Input data:
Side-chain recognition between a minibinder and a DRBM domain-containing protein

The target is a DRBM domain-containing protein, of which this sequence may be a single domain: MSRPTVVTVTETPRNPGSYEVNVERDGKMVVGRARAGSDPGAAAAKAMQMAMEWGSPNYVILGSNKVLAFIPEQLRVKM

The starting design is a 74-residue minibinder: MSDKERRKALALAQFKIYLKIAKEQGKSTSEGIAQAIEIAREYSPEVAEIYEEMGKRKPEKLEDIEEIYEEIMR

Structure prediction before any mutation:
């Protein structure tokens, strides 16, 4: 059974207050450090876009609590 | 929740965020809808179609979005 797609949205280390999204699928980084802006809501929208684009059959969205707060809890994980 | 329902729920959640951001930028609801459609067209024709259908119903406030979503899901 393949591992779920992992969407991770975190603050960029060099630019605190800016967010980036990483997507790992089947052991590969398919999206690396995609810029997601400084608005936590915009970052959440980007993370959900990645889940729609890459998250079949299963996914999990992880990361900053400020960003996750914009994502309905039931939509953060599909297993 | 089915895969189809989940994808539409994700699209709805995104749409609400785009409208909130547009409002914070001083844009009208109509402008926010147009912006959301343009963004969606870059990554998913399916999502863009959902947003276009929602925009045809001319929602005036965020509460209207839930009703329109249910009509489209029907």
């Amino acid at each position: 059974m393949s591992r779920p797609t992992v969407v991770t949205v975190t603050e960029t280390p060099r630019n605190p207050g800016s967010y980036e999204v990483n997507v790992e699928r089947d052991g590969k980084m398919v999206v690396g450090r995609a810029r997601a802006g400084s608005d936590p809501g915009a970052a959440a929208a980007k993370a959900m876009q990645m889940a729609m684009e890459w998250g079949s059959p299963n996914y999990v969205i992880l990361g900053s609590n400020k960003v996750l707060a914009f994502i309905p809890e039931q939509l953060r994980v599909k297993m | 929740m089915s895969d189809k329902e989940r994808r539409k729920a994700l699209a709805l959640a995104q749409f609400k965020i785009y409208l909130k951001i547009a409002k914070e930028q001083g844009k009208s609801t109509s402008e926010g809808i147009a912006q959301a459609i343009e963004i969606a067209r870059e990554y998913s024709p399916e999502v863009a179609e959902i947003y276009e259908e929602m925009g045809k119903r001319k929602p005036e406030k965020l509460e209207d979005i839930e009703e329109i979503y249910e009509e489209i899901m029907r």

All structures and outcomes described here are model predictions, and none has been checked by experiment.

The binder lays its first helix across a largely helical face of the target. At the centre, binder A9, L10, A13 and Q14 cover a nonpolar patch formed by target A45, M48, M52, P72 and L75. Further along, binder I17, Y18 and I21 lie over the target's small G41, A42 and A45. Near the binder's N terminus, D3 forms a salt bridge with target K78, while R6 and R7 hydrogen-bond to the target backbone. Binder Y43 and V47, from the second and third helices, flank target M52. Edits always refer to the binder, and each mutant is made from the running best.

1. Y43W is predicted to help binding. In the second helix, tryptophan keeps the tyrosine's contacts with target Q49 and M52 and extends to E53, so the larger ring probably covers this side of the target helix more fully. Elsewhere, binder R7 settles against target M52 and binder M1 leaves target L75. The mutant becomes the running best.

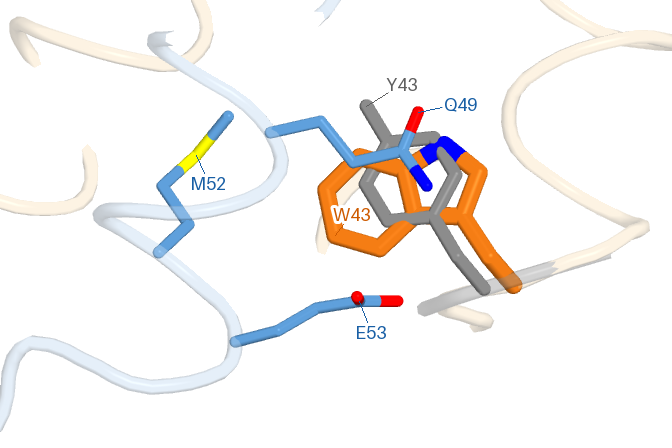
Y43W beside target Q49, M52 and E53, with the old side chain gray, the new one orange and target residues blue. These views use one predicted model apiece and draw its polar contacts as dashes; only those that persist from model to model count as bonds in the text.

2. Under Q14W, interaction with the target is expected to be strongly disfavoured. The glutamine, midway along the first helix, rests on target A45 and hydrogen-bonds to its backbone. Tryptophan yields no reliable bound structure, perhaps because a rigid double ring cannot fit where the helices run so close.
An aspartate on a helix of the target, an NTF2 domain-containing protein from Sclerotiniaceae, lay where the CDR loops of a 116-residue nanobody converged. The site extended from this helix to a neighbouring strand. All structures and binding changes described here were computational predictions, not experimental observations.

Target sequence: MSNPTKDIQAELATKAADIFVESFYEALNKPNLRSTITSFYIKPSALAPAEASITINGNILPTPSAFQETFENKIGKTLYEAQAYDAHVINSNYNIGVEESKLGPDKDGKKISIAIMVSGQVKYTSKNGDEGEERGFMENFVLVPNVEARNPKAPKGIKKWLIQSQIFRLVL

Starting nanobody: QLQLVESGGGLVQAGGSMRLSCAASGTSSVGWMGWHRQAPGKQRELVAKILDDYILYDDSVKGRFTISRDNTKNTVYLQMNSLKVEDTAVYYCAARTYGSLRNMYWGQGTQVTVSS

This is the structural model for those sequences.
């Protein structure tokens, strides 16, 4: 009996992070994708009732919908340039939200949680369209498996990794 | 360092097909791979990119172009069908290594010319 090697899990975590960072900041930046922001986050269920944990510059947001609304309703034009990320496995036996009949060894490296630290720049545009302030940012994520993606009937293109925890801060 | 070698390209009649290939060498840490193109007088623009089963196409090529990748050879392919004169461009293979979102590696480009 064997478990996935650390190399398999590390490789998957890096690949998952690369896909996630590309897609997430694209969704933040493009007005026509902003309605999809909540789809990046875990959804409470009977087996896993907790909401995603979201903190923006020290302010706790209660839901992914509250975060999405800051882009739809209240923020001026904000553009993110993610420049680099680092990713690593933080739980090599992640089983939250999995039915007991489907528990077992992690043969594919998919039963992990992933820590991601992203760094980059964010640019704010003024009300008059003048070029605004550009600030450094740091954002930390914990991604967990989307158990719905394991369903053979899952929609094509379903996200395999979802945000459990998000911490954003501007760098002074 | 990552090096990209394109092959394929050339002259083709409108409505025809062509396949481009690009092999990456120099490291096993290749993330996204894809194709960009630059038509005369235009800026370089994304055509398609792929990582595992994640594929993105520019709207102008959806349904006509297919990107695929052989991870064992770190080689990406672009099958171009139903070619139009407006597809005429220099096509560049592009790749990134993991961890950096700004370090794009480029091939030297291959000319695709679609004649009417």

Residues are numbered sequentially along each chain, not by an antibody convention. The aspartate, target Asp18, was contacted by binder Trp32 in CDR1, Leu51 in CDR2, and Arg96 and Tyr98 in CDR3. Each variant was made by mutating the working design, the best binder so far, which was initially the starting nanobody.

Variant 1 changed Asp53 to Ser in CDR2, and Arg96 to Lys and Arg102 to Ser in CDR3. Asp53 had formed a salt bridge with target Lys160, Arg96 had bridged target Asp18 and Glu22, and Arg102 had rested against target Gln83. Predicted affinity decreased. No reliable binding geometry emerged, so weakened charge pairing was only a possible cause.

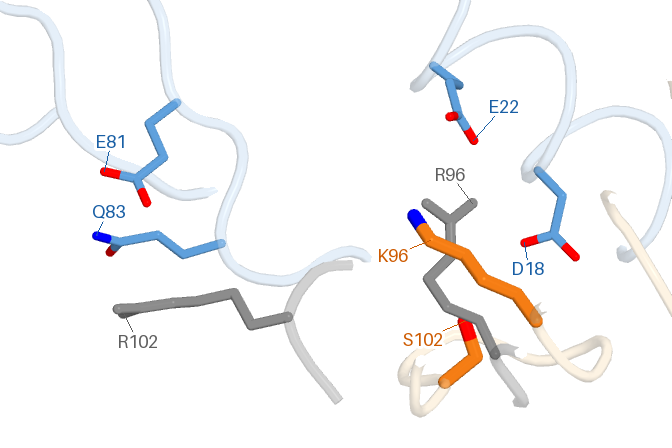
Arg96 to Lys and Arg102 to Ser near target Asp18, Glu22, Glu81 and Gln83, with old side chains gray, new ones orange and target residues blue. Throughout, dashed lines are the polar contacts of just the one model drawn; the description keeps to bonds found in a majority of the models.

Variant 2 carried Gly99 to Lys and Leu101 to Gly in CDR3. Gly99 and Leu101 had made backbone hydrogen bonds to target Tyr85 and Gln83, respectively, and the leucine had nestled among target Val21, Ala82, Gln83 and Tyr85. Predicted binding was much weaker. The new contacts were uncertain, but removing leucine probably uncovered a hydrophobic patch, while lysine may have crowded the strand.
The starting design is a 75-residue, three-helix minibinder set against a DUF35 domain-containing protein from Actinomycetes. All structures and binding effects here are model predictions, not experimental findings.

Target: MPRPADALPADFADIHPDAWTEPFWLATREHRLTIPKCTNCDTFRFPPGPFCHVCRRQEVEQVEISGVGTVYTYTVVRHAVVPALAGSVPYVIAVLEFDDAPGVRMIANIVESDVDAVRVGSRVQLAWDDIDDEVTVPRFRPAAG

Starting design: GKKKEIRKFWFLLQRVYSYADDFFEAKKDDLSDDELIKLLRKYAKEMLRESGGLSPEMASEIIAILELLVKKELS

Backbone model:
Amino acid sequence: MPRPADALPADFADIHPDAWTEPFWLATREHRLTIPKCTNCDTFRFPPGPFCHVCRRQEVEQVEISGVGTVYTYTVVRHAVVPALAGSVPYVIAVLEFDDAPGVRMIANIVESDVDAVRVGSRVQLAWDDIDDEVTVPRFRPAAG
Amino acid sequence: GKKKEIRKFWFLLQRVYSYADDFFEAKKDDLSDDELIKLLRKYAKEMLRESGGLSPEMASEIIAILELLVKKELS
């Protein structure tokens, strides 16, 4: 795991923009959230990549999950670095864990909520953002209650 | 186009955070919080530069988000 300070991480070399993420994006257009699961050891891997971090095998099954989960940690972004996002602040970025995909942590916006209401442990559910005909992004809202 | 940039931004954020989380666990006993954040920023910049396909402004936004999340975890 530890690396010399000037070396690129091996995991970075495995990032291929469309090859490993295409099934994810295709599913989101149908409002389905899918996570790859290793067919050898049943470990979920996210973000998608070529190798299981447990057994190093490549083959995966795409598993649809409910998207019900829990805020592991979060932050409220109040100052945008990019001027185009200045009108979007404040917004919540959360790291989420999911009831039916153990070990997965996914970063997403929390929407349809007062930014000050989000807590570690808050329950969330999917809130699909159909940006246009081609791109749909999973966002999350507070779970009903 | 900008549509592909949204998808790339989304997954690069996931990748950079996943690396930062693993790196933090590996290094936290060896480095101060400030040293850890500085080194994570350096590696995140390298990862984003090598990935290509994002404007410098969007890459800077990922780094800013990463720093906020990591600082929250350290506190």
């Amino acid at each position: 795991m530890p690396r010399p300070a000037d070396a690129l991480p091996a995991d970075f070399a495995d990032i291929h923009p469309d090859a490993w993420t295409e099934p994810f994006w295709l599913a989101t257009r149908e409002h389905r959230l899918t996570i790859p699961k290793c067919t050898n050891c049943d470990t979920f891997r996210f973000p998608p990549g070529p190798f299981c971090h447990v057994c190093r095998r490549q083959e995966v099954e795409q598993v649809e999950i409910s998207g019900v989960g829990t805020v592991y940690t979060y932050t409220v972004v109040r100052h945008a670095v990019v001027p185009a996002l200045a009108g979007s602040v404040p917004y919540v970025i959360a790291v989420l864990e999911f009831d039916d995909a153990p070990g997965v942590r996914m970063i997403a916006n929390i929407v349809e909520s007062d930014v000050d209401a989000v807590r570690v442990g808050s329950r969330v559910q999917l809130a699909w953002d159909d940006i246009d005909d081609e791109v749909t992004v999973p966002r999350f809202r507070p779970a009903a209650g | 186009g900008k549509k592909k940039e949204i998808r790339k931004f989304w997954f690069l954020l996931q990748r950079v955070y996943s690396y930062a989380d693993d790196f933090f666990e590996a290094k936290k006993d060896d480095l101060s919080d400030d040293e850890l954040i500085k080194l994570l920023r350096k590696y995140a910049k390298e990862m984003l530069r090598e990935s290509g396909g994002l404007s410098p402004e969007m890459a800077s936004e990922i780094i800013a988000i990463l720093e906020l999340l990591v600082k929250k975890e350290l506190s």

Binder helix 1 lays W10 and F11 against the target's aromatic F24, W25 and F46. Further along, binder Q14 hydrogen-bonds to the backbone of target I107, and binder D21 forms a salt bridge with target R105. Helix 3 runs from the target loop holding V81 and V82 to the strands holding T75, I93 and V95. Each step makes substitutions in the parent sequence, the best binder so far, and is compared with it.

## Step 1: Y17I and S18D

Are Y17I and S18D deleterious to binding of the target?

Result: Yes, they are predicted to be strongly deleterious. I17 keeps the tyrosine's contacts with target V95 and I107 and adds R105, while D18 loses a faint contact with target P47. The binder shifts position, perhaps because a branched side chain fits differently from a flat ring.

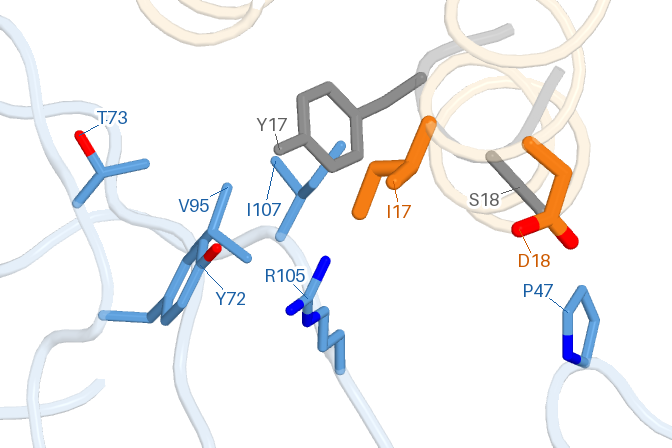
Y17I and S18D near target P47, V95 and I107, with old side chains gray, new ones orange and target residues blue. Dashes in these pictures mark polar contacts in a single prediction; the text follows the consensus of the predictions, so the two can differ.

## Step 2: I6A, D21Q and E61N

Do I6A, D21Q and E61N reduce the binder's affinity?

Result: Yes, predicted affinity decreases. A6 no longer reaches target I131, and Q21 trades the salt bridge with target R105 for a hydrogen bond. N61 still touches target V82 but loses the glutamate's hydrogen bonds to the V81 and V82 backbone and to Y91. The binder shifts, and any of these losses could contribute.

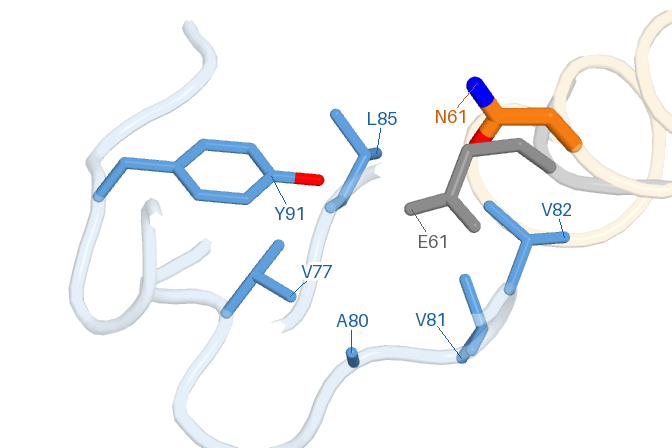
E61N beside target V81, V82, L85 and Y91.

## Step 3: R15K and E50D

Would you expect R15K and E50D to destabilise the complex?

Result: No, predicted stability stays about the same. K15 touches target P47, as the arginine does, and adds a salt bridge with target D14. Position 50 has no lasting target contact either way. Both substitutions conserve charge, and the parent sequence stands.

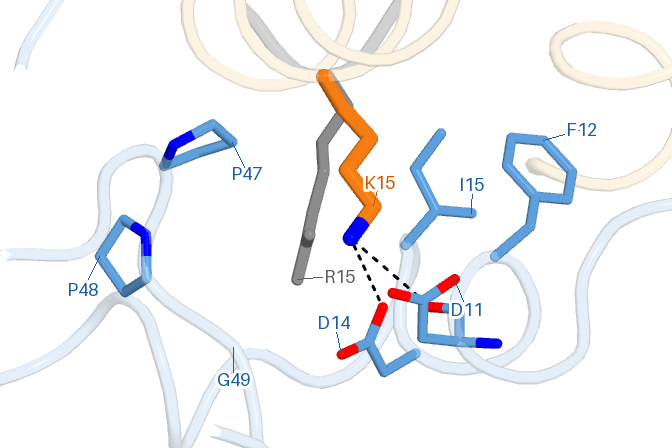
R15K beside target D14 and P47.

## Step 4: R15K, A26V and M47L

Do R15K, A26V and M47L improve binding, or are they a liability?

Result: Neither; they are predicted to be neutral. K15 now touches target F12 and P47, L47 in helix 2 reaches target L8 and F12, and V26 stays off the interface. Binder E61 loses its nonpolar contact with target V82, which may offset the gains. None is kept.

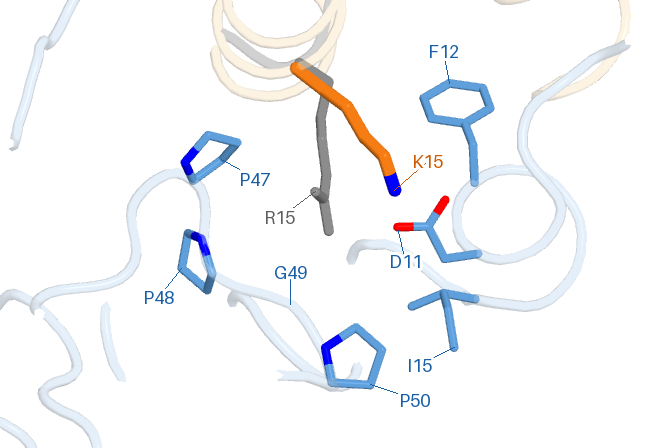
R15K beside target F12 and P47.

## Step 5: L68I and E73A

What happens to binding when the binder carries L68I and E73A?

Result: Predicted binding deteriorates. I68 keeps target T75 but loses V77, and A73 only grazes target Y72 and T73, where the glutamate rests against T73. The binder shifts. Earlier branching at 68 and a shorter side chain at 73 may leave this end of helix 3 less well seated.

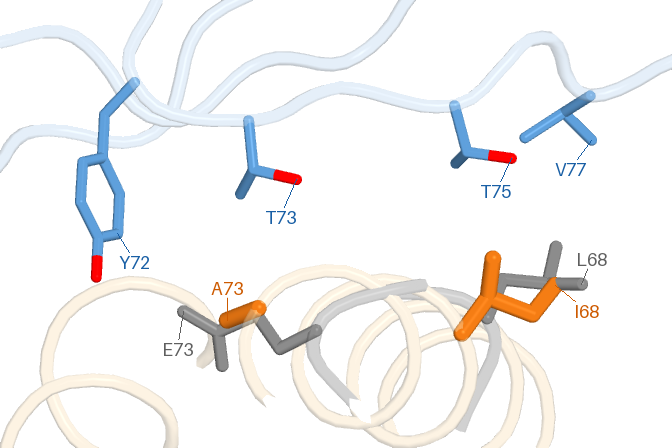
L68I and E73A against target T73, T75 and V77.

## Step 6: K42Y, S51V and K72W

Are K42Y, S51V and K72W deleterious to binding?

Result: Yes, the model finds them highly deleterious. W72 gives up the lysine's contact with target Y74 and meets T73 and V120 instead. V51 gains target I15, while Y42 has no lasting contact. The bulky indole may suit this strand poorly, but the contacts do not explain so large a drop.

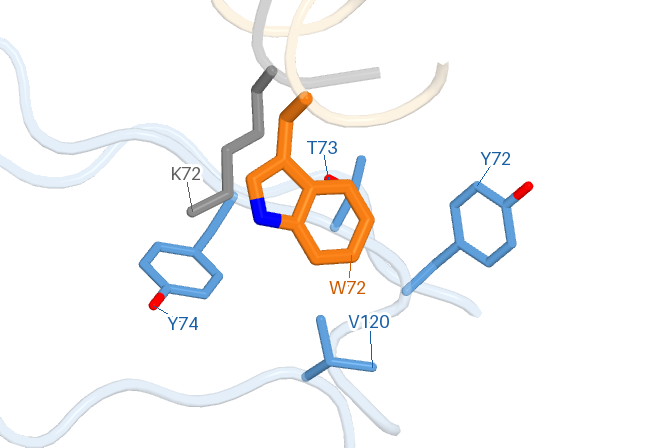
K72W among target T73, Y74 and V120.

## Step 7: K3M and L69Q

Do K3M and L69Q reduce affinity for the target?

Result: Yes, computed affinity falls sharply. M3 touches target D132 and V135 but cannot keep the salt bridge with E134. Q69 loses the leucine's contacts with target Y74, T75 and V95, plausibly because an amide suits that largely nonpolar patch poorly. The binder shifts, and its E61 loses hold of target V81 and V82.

The task: Give back exactly, and solely, the section of the data above bounded by the line containing "Y17I and S18D near" and the line containing "Do R15K, A26V", both bounding lines included and pictures omitted.

Worked solution:
Y17I and S18D near target P47, V95 and I107, with old side chains gray, new ones orange and target residues blue. Dashes in these pictures mark polar contacts in a single prediction; the text follows the consensus of the predictions, so the two can differ.

## Step 2: I6A, D21Q and E61N

Do I6A, D21Q and E61N reduce the binder's affinity?

Result: Yes, predicted affinity decreases. A6 no longer reaches target I131, and Q21 trades the salt bridge with target R105 for a hydrogen bond. N61 still touches target V82 but loses the glutamate's hydrogen bonds to the V81 and V82 backbone and to Y91. The binder shifts, and any of these losses could contribute.

E61N beside target V81, V82, L85 and Y91.

## Step 3: R15K and E50D

Would you expect R15K and E50D to destabilise the complex?

Result: No, predicted stability stays about the same. K15 touches target P47, as the arginine does, and adds a salt bridge with target D14. Position 50 has no lasting target contact either way. Both substitutions conserve charge, and the parent sequence stands.

R15K beside target D14 and P47.

## Step 4: R15K, A26V and M47L

Do R15K, A26V and M47L improve binding, or are they a liability?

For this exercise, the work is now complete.